Moody's recognised Mr Person's and Sweden 's achievement this year by awarding the country an AAA rating for the first time since 1991. Kristin Lindow, a Moody's analyst responsible for Sweden, describes the turnround as "phenomenal".
"If you look at primary government spending it fell from 66.6 per cent of GDP in 1993 to 51.3 per cent in 2001, over 15 percentage points. That's huge."
Binit Patel, an economist with Goldman Sachs, says the transformation is "remarkable" and it is difficult to find a comparison in the industrialised world.
Ms Lindow believes European countries such as Germany could learn from Sweden. "In the past Germany has backed away from the reform and they have paid the price," she says.
In the 60s, 70s and 80s Sweden was regarded as "sclerotic and unable to take decisions", but it has proved much more pro-active in fields such as pension reform and spending controls than many other European countries.
"If a country is muddling along, it tends to continue to muddle along. In Sweden there was a crisis and tough decisions were taken."
However, not everyone is convinced about the country's new-found economic vigour. As Stefan Falster, economist at the Confederation of Swedish Enterprises, points out: "Sweden is not moving upwards. The accomplishment is we are not moving downwards any more."
It is certainly true that the recent economic turbulence has not left unscathed a country that is home to Europe's telecoms valley. Ericsson, the corporate flagship, the world's largest supplier of mobile networks and the cornerstone of Sweden's telecoms cluster, is cutting 45,000 jobs worldwide, many of them in Sweden.
Moreover, with the nation claiming the highest spread of share ownership in the world - about 80 per cent of adults in 2000 - the collapse in telecoms share prices has affected millions.
The dichotomy between the high-profile corporate and market setbacks and the general prosperity was apparent again last week when the telecoms sector produced more bleak tidings. Orange, the mobile operator, warned its 3G net in Sweden could be delayed by three years. On top of this Flextronics, the electronics group, said it was cutting 500 jobs because of weak demand for telecoms equipment.
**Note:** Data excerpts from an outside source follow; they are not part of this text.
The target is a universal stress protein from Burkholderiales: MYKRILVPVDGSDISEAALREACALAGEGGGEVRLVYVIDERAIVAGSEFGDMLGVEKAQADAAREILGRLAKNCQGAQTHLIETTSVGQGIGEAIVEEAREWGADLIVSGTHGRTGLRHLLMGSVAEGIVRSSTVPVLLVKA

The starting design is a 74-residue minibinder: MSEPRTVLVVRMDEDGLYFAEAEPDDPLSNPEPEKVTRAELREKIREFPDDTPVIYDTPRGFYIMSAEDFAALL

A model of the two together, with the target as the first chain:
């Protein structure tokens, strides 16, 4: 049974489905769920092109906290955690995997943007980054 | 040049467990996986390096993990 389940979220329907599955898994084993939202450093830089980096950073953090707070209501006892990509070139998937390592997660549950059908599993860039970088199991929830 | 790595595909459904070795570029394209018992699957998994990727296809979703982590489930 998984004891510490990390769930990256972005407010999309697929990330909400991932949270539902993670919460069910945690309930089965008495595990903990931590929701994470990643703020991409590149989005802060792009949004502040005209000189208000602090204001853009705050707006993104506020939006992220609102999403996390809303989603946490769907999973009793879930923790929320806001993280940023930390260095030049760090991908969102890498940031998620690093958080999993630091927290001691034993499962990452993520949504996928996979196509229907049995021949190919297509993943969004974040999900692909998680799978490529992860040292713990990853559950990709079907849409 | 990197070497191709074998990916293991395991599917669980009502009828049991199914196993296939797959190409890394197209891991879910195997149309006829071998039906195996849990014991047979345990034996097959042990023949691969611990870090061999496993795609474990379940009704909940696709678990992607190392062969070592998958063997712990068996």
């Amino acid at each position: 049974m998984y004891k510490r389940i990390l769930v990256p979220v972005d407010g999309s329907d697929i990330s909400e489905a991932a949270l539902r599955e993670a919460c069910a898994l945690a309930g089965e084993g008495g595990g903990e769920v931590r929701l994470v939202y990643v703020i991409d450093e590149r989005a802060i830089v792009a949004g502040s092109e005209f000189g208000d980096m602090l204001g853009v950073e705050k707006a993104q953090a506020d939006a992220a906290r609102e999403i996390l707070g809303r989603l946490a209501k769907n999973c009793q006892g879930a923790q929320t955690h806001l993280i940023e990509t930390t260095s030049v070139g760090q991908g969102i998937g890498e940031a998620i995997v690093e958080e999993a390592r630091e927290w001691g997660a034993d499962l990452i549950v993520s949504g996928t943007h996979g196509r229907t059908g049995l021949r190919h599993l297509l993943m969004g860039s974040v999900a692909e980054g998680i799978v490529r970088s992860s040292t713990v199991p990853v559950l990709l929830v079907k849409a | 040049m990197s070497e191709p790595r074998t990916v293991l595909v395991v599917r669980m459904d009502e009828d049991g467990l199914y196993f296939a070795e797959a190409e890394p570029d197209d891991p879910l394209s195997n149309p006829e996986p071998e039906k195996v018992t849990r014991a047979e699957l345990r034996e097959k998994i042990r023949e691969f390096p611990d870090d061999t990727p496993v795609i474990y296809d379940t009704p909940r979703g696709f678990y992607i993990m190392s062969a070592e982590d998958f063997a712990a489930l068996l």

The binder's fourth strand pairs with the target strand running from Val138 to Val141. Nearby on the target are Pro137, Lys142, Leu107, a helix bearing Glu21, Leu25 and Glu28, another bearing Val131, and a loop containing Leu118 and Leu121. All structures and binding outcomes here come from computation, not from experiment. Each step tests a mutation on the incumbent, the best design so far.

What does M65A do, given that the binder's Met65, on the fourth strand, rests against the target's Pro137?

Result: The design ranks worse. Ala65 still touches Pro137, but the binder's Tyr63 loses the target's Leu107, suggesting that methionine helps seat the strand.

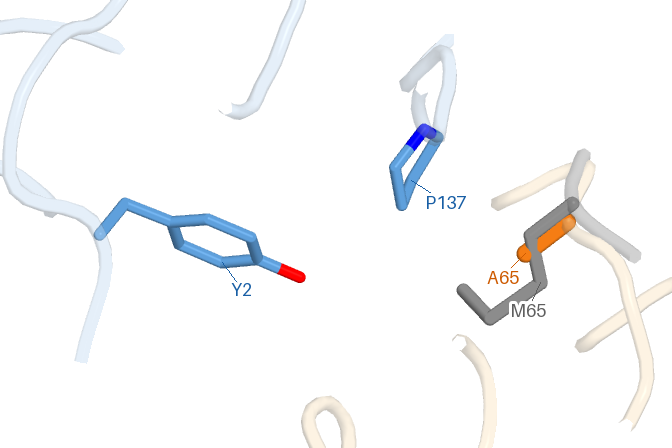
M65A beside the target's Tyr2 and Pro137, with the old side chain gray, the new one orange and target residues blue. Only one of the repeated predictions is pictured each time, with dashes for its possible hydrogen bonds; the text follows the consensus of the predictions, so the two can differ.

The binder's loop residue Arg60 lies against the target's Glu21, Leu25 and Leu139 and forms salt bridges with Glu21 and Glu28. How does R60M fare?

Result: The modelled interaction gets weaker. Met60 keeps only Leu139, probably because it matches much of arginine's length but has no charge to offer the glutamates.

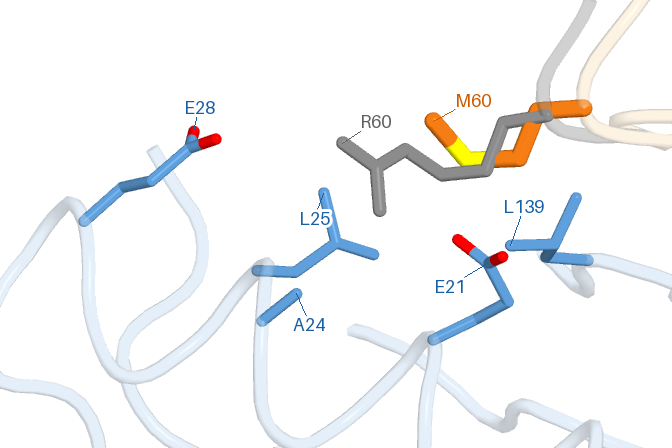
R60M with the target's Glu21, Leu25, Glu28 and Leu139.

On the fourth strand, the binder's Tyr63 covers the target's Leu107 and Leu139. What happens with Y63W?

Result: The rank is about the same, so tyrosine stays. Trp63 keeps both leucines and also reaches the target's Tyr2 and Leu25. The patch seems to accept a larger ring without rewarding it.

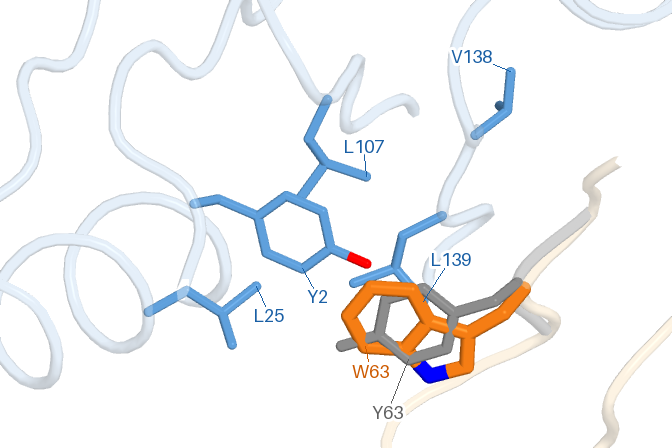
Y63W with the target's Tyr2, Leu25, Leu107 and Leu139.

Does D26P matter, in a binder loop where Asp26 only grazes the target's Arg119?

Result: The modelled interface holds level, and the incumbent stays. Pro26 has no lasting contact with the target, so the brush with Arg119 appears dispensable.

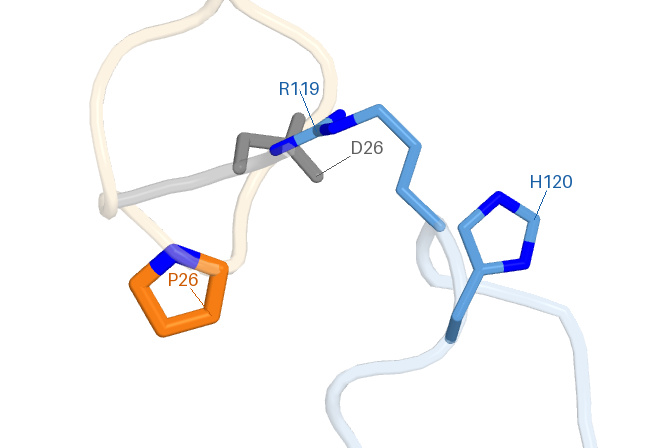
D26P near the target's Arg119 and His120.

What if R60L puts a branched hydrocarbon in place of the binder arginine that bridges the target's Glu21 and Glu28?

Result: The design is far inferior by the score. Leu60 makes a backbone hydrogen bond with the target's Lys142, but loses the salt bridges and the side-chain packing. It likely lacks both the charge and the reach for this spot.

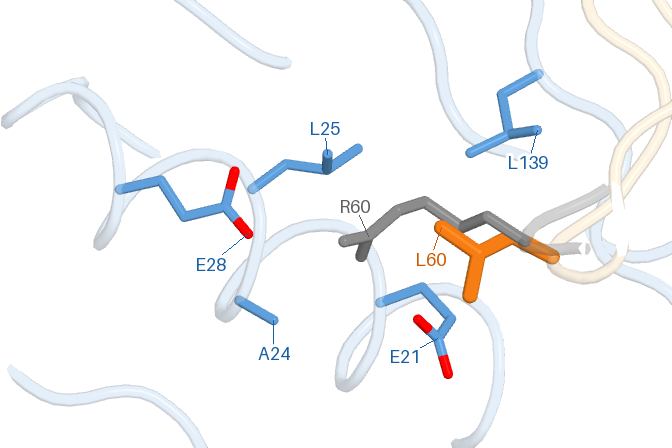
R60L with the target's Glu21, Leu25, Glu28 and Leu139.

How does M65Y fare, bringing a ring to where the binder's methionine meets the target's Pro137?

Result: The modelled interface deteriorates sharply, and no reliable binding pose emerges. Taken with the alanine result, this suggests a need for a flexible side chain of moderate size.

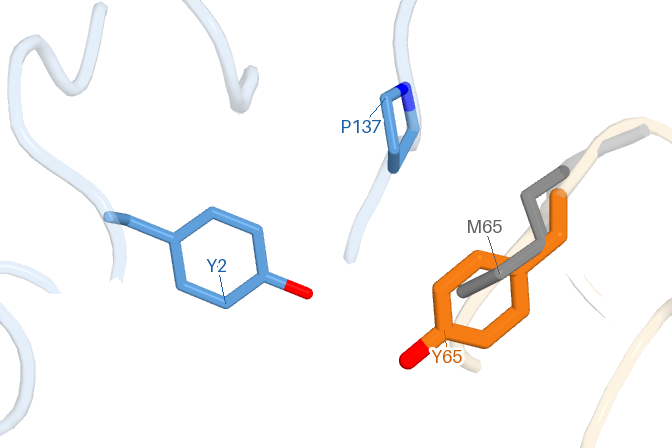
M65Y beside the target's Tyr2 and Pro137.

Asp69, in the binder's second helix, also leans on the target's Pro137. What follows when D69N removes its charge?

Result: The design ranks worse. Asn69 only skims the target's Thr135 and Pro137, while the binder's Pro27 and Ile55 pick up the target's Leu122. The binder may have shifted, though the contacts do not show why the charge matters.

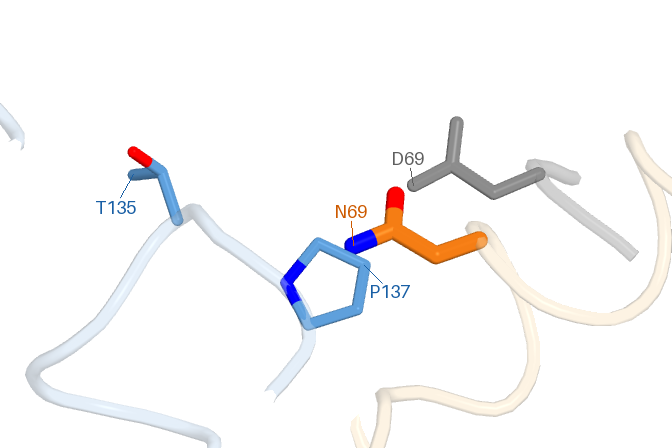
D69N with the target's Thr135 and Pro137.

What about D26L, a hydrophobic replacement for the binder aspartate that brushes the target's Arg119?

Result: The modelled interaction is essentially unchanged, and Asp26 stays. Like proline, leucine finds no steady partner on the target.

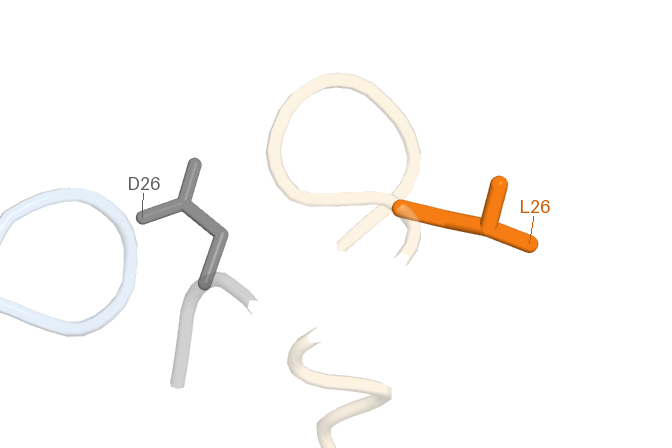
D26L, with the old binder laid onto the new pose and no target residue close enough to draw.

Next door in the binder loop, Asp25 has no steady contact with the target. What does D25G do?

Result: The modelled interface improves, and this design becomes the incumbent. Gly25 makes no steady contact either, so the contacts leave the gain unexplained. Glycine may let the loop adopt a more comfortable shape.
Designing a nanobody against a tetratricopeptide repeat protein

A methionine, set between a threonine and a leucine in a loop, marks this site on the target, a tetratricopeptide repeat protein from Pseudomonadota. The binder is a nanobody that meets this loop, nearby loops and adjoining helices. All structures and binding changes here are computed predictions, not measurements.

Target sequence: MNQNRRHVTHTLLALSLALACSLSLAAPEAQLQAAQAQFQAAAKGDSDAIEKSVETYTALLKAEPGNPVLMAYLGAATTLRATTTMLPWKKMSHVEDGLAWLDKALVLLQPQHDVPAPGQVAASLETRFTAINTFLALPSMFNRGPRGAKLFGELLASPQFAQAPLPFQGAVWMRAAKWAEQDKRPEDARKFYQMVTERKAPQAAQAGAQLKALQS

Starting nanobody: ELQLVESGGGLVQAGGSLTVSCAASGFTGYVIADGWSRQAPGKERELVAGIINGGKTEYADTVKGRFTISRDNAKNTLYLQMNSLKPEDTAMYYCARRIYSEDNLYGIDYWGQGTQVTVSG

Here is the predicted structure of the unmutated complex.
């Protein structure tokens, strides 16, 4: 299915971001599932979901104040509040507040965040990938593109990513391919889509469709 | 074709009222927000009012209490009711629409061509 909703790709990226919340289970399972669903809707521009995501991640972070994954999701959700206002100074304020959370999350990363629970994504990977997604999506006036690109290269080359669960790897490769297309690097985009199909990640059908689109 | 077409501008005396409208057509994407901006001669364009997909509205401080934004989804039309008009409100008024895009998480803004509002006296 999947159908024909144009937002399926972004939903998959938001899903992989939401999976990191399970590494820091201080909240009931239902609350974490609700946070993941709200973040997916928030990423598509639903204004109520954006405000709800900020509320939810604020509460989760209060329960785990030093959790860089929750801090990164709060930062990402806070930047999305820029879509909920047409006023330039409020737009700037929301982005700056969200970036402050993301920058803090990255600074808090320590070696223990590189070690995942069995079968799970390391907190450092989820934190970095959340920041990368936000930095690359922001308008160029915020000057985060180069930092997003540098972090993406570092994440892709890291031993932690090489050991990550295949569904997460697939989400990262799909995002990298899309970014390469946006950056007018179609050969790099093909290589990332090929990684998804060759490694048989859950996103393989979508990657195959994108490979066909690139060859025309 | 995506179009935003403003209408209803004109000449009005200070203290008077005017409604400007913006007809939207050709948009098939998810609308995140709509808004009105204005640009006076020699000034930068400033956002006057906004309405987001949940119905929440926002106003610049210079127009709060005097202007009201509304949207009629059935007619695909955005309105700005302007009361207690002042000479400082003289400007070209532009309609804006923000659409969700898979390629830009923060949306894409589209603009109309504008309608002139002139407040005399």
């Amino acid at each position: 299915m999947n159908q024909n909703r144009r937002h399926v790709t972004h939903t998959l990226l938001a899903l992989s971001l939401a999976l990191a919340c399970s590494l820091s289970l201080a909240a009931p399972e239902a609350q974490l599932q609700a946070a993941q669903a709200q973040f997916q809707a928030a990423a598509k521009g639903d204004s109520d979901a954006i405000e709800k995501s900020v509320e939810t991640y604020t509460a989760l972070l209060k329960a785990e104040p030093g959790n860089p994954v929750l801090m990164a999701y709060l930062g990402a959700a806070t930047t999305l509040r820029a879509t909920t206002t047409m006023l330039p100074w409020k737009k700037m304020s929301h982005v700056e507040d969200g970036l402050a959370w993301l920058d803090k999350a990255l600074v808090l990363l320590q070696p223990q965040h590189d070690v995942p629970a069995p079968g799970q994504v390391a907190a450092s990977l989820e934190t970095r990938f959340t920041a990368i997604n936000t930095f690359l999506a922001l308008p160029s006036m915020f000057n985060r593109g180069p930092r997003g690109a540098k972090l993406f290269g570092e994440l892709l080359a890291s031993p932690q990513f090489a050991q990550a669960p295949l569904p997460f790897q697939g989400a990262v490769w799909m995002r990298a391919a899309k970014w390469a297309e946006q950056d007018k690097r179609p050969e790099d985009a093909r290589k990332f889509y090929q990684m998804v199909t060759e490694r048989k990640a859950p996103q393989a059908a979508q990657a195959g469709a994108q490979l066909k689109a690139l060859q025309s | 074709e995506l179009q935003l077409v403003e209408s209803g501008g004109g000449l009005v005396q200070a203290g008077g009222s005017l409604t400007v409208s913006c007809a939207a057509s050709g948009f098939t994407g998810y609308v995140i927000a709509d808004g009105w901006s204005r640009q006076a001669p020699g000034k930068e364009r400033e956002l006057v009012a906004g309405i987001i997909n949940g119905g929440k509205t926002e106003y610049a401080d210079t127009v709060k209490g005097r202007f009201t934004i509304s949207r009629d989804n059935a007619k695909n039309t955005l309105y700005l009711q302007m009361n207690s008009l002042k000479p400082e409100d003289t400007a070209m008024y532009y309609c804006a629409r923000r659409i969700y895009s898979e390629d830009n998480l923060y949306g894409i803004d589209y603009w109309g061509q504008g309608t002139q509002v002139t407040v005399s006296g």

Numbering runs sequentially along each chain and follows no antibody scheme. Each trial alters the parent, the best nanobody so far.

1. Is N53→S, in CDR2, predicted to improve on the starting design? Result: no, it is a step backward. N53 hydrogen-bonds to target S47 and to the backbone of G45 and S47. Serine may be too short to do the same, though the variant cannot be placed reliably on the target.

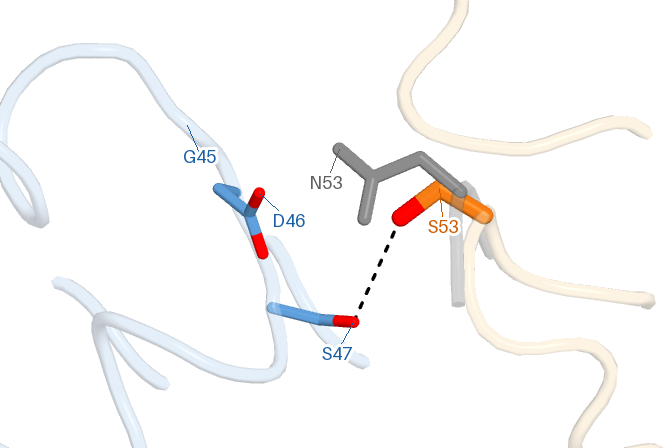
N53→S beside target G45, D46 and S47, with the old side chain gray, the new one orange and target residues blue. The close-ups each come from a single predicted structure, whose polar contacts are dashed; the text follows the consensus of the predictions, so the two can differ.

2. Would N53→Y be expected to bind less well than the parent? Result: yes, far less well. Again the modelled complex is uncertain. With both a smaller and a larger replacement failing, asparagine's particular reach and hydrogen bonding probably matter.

Set against this grim news was the release of second quarter GDP figures that were stronger than expected, with growth at 2.1 per cent year-on- year.
Nowhere can this contrast be better seen than in the small southern town of Karlskrona. Once an unemployment black spot reliant on shipbuilding and the military, the town reinvented itself in the 1990s around the telecoms industry.
It is here that Flextronics plans to cut 300 jobs, yet Mayor Mats Johansson is relaxed. "Unemployment is still around the national average of 4 per cent and the labour market is so strong people are just sucked up elsewhere," he says. Even the shipyard is taking on staff.
In the election campaign, the opposition will point to the ballooning number of workers off sick and the failings of core public services, such as education and healthcare, once the symbols of the Social Democratic welfare state.
On a more fundamental level, government finances remain highly sensitive to swings in GDP. While an upturn rapidly increases tax revenues and reduces benefit spending, a slowdown has the reverse effect.
A healthy economy before the 1988 election was soon transformed into the crisis of the 1990s. The test for the revitalised "Swedish model" of high taxes and high public spending will be how it copes with an extended downturn.